Plans for 2014


Effective immediately, Monday night classes for the rest of the session are suspended. Due to low registration, the City of Ottawa has ended our Monday night program. Wednesday night Kenjutsu classes will continue unaffected. This is a temporary measure, as we will resume classes this upcoming January. Thank you for your understanding.

Kodachi and Nito-jutsu

Unsui Sensei demonstrating Nito-jutsu This Autumn we will explore two aspects of the Kodachi (short sword): first is the weapon by itself, followed by its role in Jinen Ryu Nito-jutsu, the "art of two swords".

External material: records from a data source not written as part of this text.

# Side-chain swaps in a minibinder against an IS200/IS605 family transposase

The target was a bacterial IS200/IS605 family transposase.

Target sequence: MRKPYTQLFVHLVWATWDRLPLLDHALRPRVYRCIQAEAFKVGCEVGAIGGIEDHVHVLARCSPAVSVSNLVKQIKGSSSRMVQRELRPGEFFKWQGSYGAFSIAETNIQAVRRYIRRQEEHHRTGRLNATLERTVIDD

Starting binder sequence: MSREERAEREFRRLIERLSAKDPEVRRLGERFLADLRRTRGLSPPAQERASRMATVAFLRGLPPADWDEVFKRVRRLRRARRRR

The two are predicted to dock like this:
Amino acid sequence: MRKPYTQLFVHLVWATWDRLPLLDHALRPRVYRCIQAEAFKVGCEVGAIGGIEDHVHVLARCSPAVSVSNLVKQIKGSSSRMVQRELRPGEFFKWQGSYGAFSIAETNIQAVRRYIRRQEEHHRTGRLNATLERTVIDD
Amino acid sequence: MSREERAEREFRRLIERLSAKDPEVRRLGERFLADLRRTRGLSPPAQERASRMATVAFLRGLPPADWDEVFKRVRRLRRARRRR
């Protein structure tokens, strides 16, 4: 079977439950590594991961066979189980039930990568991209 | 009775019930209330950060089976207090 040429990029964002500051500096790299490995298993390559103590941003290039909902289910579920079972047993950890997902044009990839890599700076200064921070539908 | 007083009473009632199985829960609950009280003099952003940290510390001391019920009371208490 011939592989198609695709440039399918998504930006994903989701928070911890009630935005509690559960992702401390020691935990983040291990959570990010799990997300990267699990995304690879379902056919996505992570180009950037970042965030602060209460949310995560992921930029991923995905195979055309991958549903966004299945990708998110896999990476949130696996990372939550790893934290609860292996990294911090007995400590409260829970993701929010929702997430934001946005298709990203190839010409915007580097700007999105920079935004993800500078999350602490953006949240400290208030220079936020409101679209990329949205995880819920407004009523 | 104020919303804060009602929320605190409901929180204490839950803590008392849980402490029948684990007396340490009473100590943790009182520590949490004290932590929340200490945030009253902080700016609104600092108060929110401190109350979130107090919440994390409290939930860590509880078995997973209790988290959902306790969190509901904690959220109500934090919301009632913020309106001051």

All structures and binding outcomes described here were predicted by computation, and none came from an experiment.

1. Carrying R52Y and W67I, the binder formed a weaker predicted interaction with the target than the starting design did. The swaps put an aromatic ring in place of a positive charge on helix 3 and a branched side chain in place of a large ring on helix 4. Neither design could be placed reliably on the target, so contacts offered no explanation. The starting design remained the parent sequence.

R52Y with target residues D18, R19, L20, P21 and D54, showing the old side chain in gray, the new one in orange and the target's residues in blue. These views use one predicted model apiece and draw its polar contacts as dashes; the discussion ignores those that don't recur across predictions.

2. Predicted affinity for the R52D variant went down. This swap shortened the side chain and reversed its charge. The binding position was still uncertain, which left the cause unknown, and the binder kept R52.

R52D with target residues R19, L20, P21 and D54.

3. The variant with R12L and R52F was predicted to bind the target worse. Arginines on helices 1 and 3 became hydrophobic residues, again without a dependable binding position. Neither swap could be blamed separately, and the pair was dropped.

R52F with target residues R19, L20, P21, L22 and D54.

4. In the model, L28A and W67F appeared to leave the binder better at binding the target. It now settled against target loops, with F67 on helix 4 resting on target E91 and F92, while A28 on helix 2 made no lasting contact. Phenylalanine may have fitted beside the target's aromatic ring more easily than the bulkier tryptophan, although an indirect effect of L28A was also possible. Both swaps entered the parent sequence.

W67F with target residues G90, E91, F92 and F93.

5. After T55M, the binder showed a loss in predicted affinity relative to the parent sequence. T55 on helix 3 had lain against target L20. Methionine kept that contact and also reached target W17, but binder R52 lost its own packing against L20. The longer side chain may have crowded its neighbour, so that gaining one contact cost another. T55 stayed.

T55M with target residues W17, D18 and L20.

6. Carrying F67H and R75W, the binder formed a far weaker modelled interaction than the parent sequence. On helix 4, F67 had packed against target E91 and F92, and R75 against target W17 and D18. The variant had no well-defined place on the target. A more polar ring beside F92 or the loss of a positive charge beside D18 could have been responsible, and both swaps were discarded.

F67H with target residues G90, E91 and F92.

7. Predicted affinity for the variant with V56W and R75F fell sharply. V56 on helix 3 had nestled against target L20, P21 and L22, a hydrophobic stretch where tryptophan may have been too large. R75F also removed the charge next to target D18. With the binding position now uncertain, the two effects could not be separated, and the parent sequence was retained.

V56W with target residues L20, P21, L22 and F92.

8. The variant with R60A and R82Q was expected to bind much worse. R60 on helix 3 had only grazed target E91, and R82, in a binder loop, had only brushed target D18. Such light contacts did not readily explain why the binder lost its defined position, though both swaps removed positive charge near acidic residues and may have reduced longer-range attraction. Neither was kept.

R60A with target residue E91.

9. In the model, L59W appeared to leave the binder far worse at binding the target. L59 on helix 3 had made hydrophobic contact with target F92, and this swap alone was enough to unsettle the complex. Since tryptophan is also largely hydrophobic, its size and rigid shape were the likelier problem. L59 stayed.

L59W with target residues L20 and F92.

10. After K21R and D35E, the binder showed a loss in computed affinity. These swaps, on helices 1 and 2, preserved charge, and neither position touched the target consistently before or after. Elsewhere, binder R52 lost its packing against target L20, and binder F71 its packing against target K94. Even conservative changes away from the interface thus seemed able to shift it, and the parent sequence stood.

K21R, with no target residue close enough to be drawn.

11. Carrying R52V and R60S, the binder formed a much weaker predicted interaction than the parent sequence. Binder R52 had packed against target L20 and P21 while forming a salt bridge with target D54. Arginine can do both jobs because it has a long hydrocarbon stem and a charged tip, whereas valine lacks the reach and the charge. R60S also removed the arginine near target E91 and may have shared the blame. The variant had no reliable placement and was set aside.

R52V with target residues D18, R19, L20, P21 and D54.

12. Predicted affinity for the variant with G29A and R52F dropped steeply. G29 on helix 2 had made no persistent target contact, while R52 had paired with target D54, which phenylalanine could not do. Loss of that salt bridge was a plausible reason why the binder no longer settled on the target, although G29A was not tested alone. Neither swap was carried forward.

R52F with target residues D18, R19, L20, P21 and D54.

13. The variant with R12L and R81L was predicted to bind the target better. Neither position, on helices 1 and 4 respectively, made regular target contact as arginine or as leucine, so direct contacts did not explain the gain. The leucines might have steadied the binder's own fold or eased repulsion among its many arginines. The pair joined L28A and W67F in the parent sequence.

The Kodachi (literally a "small tachi", where tachi means a sword) is the short sword which always accompanies the warrior. While a longer sword might not be acceptable in certain social settings and unsuitable for use inside houses, marketplaces, and other crowded settings, the Kodachi would always be at his side. Weighting less, and with a length no more than two shaku (60.6cm, or 23.86 in), it could be worn comfortably at the hip, where it would not protrude. The Kukishin Ryu techniques of the Kodachi focus on mastering one's body movement against an opponent wielding a long sword. Rather than try to counter the longer weapon with the short sword, these kata teach timing, deception, and explosiveness to close the distance.

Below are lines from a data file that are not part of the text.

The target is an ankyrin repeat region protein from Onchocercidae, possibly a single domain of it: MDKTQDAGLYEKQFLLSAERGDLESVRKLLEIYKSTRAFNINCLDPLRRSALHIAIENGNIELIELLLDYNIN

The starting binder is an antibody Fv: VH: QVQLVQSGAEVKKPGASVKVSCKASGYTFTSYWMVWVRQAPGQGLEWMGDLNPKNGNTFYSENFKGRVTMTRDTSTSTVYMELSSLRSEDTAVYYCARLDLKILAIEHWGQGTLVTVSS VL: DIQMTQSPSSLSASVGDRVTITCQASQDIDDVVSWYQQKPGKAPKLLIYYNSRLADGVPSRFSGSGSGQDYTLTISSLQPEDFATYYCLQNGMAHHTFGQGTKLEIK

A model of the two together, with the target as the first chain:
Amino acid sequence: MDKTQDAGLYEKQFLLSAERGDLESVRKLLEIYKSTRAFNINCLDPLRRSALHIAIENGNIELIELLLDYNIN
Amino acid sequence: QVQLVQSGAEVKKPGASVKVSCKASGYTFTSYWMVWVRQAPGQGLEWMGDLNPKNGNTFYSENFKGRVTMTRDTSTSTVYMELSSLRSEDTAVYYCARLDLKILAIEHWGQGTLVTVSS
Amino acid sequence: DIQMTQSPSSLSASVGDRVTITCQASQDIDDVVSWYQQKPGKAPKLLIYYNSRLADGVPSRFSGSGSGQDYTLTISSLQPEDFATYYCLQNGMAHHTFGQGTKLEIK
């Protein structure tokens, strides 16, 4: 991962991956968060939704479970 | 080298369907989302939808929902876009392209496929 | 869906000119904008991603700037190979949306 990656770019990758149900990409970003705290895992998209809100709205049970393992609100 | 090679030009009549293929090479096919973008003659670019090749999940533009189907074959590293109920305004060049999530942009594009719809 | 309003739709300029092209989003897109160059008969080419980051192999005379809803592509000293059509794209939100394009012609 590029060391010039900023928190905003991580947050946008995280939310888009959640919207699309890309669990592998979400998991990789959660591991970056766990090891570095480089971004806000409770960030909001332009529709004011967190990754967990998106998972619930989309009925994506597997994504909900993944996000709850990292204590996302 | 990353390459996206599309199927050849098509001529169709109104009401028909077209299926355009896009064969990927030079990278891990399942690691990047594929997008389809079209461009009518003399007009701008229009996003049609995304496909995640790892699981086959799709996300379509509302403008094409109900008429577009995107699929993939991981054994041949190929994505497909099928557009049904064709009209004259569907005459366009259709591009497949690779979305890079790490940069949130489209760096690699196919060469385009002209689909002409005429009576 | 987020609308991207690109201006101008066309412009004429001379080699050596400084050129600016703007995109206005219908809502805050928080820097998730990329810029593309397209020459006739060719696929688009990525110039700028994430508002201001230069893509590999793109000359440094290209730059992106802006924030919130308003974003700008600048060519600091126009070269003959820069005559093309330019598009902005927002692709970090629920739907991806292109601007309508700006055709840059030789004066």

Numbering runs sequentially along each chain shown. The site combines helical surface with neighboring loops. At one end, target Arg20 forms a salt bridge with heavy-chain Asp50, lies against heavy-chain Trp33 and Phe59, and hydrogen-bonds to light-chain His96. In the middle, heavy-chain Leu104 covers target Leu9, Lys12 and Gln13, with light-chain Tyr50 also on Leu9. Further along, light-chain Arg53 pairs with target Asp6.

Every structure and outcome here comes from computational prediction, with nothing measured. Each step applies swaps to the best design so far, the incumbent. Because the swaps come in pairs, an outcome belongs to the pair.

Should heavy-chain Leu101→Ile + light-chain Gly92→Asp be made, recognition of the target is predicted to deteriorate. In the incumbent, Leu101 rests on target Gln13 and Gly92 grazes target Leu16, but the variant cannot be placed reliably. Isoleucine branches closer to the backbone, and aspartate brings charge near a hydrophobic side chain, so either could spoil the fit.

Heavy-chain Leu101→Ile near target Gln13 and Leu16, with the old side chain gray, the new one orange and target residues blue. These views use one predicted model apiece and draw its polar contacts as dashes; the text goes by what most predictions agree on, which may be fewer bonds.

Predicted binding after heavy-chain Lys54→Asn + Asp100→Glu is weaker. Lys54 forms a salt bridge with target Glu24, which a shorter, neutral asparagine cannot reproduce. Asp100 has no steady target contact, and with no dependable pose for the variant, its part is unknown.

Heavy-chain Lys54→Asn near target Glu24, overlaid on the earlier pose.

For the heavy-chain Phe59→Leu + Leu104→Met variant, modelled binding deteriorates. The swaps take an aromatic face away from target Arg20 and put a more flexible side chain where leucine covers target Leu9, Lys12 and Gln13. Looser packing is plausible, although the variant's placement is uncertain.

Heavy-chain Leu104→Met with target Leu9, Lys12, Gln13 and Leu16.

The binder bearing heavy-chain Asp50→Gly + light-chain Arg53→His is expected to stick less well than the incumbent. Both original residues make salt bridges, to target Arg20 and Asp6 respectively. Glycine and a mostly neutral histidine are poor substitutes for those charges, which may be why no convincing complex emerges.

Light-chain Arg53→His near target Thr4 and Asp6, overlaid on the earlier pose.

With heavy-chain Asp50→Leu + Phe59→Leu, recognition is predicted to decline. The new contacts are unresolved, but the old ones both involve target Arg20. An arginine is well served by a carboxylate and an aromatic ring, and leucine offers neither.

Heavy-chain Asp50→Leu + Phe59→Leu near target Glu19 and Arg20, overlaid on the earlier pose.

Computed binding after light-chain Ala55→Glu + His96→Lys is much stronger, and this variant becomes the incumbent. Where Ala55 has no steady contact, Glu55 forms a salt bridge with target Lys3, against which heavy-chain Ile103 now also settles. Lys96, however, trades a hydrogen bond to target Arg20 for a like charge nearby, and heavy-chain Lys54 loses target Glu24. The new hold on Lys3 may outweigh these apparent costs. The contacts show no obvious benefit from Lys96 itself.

Nito-jutsu, of the Jinen Ryu, uses both swords of the daisho, or "large-small" set of paired swords. With the Katana in the right hand and the Kodachi in the left, you can ward, parry, cut, and thrust with either blade. Miyamoto Musashi was the most famous proponent of this method, and his style of Hyoho Niten Ichi-ryu, or Niten-ryu, survives in different forms today. Rather than being a way to double up your attacks, or cut with blinding speed, Nito-jutsu is a way to manage multiple attackers. The weight of each sword, particularly the Katana, is difficult to control when cutting swiftly. Therefore, the key to Nito-jutsu is to use your whole body movement with each technique, not merely to swing your arms.

Military Combatives / Self-Defence workshop with Cris Anderson: Saturday, Sept. 27th

The Jinenkan Ottawa Dojo will host a new workshop by returning Military Combatives instructor Cris Anderson. Our previous sessions have been very successful. The format of this workshop will be somewhat different from what returning participants have experienced.

The first half of the workshop will focus on Cris' intensive research into modern self-defense needs, especially on the crucial cues and habits that are too often missed. For the second half, we're going back in history, to focus explicitly on one of the systems of World War II Combatives which is his specialty.

The workshop will be at the Heron Road Community Centre, on Saturday, Oct. 26th. The cost is $20. This will be a City of Ottawa program.

You can register online through the City of Ottawa, or in person at any City of Ottawa recreation facility. Please call the Heron Road Community Centre at 613-247-4808 for more information about registration.

For this workshop, you will only need to dress in pants with no snaps, buttons or zipper, please. T-shirt or sweat shirt is fine. Bring your water bottle and notebook.